I revised the long post before last and inserted this paragraph about a pianist who died in 1953:
“Mewton-Wood was a pianist of the front rank, the equal of Lipatti. He was one of a group of classical musicians – Neveu, Lipatti, Ferrier, Kapell, Cantelli, Brain – who died young at around that time. Neveu, Kapell and Cantelli died in plane crashes, like Thibaud and Buddy Holly, Brain in a car crash, like Camus.”
His performance of a Weber piano sonata which is on YouTube (it starts here) is enough evidence, I would say, of his stature. I’d never consciously listened to a Weber piano sonata before. This is more like a fantasia. The first movement lasts nearly fifteen minutes. Sometimes we’re within sight of Beethoven, and the fast passages have a sort of Regency stride that we associate with Weber.

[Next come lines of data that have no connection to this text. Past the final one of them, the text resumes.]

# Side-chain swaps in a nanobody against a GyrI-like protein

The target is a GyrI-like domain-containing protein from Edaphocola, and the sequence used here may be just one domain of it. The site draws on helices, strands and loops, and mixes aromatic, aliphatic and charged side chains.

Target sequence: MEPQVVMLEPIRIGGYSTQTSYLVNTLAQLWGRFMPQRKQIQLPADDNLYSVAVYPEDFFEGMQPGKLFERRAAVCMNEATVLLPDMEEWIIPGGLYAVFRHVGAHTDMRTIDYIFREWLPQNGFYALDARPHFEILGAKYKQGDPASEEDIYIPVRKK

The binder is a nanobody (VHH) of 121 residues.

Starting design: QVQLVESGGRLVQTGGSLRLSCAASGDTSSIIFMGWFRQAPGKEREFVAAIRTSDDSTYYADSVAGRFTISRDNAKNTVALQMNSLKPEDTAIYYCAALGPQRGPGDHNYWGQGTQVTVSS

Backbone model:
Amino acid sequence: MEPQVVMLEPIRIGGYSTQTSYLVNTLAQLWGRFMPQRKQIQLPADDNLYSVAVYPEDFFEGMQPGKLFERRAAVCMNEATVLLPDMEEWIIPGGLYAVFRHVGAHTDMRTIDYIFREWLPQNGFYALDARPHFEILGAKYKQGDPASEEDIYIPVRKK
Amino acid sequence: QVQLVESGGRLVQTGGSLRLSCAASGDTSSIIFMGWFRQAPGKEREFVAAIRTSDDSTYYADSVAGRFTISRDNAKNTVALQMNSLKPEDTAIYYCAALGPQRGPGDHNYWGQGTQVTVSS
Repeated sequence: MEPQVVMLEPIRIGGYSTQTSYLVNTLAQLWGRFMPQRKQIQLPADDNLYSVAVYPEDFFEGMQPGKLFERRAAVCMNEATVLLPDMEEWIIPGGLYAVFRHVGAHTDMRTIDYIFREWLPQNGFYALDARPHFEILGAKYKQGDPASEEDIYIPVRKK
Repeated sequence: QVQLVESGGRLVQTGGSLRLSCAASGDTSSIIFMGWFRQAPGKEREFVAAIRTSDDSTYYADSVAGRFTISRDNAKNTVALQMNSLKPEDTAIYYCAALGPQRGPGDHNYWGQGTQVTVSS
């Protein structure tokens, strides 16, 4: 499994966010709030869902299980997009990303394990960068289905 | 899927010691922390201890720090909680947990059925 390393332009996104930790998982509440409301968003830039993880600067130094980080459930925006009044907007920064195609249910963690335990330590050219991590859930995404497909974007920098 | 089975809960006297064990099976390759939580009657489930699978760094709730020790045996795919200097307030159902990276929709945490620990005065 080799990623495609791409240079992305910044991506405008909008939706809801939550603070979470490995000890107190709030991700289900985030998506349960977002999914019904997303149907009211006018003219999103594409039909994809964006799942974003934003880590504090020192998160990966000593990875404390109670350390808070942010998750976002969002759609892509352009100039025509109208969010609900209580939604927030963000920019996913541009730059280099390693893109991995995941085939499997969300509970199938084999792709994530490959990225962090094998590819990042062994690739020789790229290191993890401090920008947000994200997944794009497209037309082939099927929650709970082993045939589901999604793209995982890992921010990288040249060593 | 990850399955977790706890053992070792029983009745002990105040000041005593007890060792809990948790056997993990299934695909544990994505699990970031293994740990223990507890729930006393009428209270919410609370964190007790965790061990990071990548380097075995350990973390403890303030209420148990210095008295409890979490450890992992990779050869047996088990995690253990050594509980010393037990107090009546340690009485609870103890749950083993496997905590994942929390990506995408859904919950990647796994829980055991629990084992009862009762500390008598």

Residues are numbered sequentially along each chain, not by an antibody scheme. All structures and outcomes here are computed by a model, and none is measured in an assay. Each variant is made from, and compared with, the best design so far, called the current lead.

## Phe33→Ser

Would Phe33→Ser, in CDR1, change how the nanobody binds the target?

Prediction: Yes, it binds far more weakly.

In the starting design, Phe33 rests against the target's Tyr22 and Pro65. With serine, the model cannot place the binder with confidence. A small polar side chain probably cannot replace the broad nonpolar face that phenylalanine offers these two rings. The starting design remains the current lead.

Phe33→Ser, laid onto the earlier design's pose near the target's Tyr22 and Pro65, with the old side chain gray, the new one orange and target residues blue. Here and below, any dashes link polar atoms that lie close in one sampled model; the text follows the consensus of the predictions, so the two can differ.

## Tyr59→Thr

Britten composed his Canticle III, Still falls the rain (The raids 1940, Night and dawn), a setting of Edith Sitwell, for a memorial concert for Mewton-Wood which was given at Wigmore Hall in January 1955 with him, Peter Pears and Dennis Brain performing. There is a powerful version of it on YouTube from a performance given in 2009 in the Sacristy of Bramante in the Chiesa di Santa Maria delle Grazie in Milan (whose refectory houses Leonardo’s Last Supper) with Mirko Guadagnini, tenor, Dimer Maccaferri, horn and Paolo Ceccarini, piano.